» **Your task**: Which lines in the records below mention the word "from"? Copy each one out.

» **Data extracts**:

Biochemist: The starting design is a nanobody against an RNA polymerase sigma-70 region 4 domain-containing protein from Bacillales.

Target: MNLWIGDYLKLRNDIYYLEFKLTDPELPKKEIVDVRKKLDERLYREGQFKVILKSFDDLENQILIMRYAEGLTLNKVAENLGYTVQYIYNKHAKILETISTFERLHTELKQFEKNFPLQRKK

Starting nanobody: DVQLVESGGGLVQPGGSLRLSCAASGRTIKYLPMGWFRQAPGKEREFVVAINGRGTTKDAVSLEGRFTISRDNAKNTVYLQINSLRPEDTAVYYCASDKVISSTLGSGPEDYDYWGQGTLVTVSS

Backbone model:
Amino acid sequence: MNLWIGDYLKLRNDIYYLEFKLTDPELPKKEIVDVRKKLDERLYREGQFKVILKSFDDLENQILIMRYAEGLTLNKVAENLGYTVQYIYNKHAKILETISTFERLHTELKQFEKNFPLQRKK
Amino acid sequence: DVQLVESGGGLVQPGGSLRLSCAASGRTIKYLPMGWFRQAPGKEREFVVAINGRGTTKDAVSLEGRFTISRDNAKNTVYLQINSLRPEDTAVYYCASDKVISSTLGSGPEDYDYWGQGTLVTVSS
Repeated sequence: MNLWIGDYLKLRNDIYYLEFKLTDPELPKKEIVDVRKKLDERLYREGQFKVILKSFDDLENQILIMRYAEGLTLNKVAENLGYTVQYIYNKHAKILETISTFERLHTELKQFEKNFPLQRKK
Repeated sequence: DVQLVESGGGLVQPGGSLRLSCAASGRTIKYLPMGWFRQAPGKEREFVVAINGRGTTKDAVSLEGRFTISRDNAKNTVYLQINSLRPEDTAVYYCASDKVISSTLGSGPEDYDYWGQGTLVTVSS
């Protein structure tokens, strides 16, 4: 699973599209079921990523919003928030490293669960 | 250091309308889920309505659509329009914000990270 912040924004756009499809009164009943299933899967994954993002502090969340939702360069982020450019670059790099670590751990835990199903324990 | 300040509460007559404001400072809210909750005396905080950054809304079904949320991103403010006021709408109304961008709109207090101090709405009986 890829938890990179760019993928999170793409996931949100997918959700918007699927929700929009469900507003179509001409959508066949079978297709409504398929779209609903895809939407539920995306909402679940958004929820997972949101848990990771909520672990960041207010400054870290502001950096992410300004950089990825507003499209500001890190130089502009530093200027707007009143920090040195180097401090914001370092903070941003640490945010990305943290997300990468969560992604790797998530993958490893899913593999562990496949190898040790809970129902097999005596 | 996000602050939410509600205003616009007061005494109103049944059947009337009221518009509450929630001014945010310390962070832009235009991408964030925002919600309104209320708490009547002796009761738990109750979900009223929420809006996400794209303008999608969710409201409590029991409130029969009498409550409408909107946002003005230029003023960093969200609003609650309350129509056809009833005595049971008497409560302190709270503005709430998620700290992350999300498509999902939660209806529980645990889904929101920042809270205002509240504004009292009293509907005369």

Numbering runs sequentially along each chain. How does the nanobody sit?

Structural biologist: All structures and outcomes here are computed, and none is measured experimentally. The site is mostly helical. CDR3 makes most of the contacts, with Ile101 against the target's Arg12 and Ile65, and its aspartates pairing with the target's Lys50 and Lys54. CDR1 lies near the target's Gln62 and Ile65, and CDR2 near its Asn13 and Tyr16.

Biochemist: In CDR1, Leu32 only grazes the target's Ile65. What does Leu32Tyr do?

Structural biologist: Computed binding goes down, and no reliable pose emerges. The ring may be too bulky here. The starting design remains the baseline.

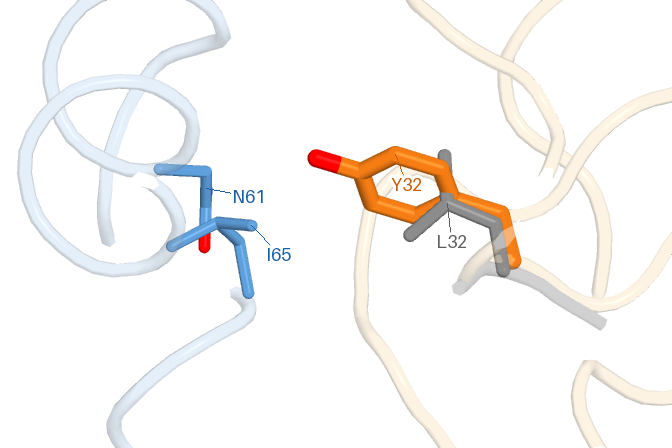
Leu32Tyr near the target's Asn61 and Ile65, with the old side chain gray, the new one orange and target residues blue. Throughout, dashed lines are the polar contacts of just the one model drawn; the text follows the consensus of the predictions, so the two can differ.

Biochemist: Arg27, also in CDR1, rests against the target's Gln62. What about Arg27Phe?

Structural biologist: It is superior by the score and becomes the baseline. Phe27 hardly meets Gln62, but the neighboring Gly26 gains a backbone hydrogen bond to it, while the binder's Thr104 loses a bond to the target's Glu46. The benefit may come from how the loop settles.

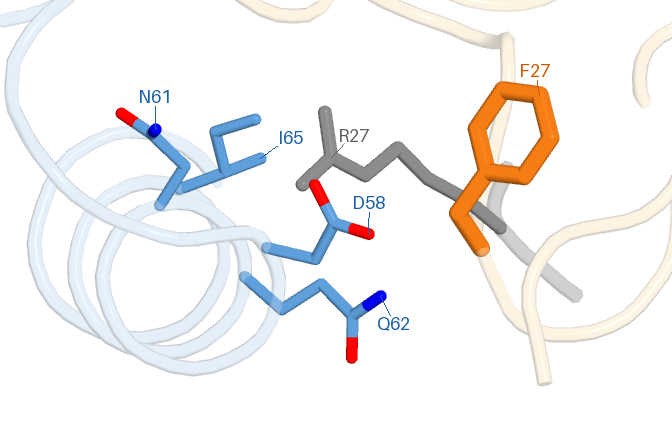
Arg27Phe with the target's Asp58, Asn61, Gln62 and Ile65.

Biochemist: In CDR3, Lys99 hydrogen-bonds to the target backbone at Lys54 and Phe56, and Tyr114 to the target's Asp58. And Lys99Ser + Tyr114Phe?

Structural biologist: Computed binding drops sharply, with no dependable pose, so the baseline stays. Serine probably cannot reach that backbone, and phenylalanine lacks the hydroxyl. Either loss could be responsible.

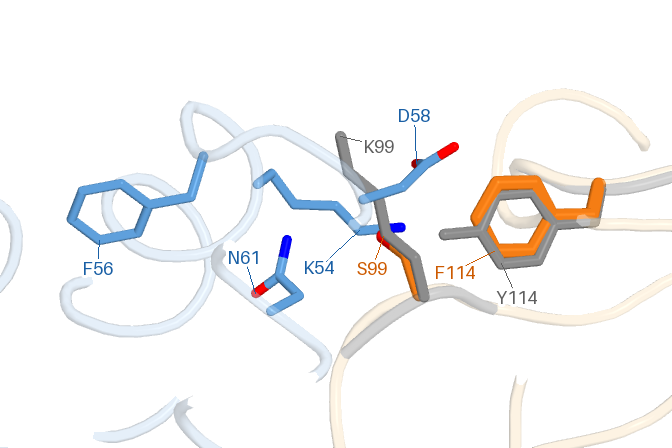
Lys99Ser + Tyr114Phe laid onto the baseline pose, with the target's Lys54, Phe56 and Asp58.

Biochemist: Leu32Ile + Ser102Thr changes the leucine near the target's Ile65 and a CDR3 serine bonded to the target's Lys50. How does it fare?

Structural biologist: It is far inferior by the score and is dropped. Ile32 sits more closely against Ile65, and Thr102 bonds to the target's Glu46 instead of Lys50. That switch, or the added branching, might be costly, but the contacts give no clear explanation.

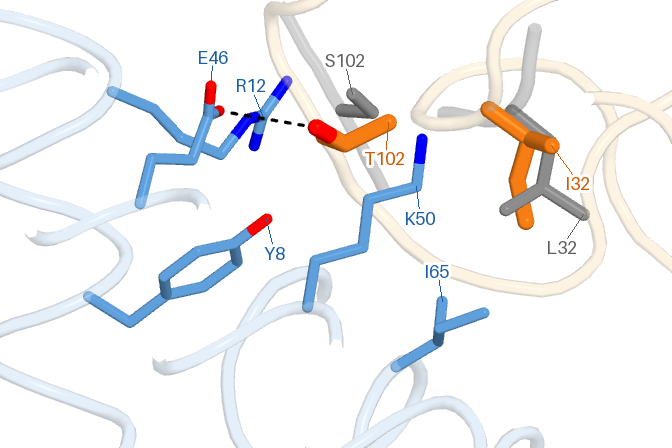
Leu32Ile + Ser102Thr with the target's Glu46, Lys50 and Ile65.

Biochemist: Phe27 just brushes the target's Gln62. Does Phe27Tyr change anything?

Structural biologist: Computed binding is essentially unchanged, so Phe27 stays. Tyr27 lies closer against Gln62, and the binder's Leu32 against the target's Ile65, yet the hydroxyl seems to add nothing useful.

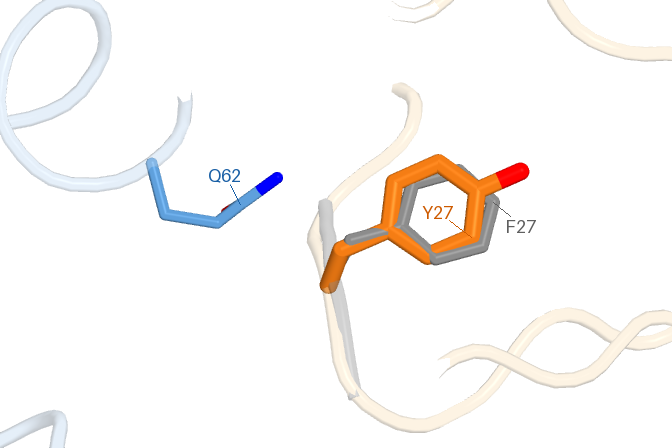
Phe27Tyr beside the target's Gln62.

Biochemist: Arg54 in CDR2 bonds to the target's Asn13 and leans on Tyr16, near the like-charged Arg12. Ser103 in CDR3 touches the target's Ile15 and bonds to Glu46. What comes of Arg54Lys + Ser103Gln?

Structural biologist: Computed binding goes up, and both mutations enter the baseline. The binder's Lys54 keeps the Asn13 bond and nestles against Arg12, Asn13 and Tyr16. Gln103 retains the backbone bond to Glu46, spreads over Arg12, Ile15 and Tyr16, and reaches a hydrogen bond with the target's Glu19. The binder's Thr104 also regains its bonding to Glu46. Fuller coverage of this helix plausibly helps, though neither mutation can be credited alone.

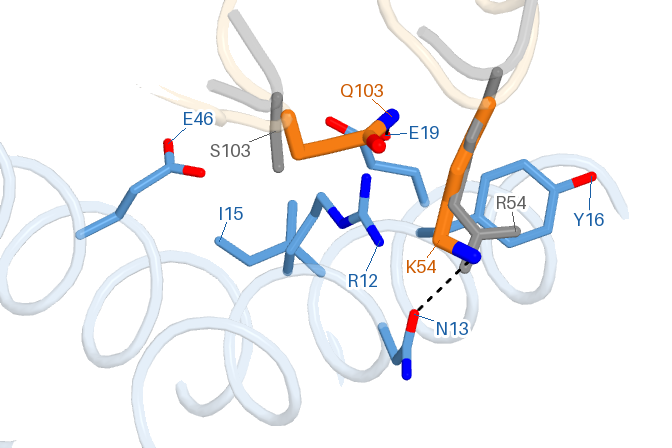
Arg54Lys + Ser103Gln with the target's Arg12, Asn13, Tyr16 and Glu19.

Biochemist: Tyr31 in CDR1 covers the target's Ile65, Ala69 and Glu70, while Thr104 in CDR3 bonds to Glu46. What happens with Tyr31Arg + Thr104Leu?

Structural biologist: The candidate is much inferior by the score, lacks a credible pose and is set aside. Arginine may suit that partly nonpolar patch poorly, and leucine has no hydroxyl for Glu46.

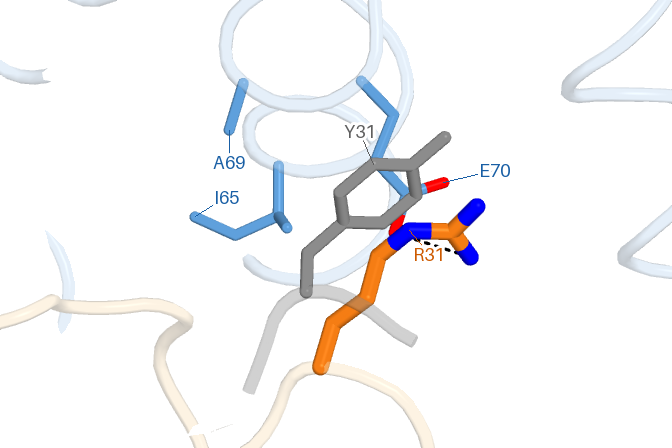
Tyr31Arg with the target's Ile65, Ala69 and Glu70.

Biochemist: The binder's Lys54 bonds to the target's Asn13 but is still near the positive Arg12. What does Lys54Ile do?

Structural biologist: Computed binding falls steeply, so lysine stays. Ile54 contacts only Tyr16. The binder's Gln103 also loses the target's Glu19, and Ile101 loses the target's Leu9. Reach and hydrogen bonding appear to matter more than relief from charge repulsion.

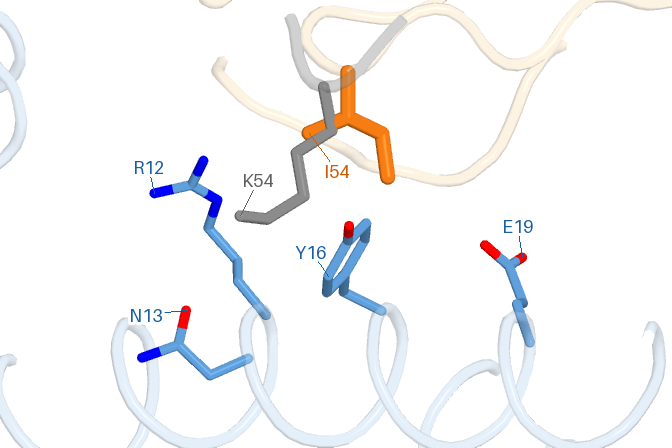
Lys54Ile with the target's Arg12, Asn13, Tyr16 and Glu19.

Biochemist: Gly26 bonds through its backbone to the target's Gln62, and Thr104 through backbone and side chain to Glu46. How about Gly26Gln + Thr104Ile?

» **Answer section**:
Biochemist: The starting design is a nanobody against an RNA polymerase sigma-70 region 4 domain-containing protein from Bacillales.
Structural biologist: It is superior by the score and becomes the baseline. Phe27 hardly meets Gln62, but the neighboring Gly26 gains a backbone hydrogen bond to it, while the binder's Thr104 loses a bond to the target's Glu46. The benefit may come from how the loop settles.
Structural biologist: Computed binding falls steeply, so lysine stays. Ile54 contacts only Tyr16. The binder's Gln103 also loses the target's Glu19, and Ile101 loses the target's Leu9. Reach and hydrogen bonding appear to matter more than relief from charge repulsion.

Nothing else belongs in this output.